David Oistrakh: The Warner Remastered Edition (58CDs, 3DVDs)

Lebrecht's Album of the Week

Where has my week gone? Much of it was spent plundering a coffin of one of the most captivating violinists that ever lived. David Oistrakh, Odessa born (thus Ukrainian- rather than Russian-Jewish), set the tone for violin playing in the Soviet era. Not just in his own performances but in those of his Moscow students who included Oleg Kagan, Gidon Kremer, Lydia Mordkovich, Nina Belina, Stoika Milanova, Rimma Sushanskaya and many more, not to mention his own distinguished son, Igor. Maintaining a distinctive individualism in an authoritarian state, he taught young musicians to find their own path to the variable meanings of a work of music. Sent on tour from the late 1950s, he was a revelation to western audiences, all too jaded by empty virtuosity.

The present compilation consists of commercial recordings for the late EMI label and radio tapes from the Russian archives. Some of the latter are almost unlistenable. A Tchaikovsky concerto from 1938 appears to have been recorded on sandpaper; it gets included because Oistrakh plays a passage that appears in no printed score — a personal inspiration that was swiftly taken up by everyone else. Any sonic discomfort is promptly eased by a 1954 Sérénade mélancolique, conducted by Kirill Kondrashin, in which Oistrakh’s humanity could melt the heart of the stoniest-faced apparatchik.

I won’t trouble you with half of what I’ve heard but there’s a Hindemith concerto to which Oistrakh gives the kiss of life, a flurry of Mozarts where he dances the night away and both Prokofiev concertos in which he is unassailable.

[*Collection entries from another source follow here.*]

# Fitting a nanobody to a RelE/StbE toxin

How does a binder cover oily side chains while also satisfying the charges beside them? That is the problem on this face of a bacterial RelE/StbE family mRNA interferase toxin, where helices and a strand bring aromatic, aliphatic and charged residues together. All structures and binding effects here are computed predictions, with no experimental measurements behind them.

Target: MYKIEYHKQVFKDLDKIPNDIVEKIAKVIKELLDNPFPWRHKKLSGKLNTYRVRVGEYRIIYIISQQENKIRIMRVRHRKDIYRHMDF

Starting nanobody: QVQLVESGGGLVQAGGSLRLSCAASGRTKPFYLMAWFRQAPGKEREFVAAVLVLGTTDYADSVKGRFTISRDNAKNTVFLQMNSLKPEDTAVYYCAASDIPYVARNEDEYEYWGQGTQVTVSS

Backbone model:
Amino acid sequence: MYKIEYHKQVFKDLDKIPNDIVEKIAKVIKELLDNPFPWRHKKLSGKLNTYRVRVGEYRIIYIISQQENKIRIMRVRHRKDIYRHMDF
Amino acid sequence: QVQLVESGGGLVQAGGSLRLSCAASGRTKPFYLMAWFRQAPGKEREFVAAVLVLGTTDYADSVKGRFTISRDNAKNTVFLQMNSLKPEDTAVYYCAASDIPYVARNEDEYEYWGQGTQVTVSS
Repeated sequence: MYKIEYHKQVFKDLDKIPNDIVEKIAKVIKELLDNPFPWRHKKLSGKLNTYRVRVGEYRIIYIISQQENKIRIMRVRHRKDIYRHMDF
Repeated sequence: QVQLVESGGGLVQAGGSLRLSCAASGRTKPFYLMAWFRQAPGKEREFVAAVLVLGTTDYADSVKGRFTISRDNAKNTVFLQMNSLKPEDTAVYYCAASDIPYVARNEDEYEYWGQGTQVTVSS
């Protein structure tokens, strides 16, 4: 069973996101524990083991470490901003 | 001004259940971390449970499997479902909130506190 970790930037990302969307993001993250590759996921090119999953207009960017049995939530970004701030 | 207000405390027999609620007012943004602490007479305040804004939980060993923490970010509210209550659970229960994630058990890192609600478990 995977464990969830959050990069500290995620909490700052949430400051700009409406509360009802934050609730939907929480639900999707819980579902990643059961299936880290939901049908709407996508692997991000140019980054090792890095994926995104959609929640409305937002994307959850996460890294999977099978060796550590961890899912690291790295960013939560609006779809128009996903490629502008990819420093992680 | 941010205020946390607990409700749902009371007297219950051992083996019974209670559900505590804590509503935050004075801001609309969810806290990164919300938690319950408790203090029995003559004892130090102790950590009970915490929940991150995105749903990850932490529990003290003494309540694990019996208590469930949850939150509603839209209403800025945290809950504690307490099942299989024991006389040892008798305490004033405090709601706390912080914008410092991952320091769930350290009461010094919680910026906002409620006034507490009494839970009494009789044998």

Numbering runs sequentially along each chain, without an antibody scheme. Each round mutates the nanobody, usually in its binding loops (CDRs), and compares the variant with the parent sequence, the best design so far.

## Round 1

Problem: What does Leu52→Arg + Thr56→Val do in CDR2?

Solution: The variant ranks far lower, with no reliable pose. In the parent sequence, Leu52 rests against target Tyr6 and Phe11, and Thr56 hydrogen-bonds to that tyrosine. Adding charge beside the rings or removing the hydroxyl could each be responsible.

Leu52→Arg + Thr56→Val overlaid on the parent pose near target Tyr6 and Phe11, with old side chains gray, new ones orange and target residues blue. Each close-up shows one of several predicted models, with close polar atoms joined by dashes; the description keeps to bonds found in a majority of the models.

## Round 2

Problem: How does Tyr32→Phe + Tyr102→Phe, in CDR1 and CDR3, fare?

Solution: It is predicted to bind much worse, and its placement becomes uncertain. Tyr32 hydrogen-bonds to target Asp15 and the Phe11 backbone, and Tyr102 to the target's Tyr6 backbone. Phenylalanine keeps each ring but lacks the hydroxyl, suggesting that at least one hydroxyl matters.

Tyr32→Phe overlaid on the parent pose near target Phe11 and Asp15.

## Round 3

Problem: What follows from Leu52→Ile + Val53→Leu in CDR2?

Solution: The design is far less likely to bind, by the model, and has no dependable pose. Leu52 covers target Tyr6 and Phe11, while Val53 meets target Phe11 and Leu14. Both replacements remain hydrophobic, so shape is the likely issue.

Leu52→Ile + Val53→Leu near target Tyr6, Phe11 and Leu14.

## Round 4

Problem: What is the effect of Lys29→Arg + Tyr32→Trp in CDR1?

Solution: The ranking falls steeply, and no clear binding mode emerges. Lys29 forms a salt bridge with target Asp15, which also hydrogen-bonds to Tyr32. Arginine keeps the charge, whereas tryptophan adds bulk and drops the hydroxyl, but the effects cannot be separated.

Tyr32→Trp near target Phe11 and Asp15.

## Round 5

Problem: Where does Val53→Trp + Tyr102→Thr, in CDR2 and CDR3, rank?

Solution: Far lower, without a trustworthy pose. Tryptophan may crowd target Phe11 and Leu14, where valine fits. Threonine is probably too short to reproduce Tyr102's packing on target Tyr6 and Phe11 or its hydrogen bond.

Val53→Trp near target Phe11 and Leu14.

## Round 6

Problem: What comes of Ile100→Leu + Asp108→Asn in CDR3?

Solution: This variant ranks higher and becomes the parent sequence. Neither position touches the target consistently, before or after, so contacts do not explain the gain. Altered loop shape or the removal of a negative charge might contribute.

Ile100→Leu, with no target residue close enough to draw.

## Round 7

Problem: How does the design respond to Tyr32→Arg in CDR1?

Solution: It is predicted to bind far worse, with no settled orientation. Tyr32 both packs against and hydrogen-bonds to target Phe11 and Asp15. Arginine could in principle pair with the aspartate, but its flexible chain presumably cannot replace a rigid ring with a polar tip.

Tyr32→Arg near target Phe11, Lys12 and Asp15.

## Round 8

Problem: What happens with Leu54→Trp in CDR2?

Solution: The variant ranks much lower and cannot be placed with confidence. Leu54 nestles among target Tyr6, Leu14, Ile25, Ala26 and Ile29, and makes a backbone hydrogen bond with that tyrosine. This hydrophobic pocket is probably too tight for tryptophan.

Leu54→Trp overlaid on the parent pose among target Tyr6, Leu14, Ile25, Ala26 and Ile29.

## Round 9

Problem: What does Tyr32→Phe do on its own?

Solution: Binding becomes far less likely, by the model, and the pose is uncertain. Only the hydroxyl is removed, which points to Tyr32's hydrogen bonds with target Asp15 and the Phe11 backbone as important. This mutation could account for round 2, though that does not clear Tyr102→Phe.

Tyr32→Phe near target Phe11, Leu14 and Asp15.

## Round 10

The Beethoven triple concerto comes in two versions – the notorious one in Berlin with Richter, Rostropovich and Karajan, and a 1958 account, conducted by Malcolm Sargent, with the Philharmonia Orchestra and the modest Lev Oborin and Sviatoslav Knushevitsky, a masterpiece of delicate communication.

Time after time, I hit the pause button to reflect upon the efficacy of EMI’s unsung hero conductors — Alceo Galliera, Andre Cluytens, Jean Martinon, Nikolai Malko, Sixten Ehrling. There is so much to learn from these masters. And then there’s George Szell and Otto Klemperer, not to be missed in two widely differing approaches to the Brahms concerto.

I haven’t the space to discuss a dozen wonderfully obscure Soviet composers and a plethora of magnificent chamber music including the Schubert Octet … I guess that’s the rest of my holiday season gone and half of my present-giving budget, to boot. Never mind. Oistrakh, who died in 1974, lives on in this heavy box and the revelation is as gripping as ever.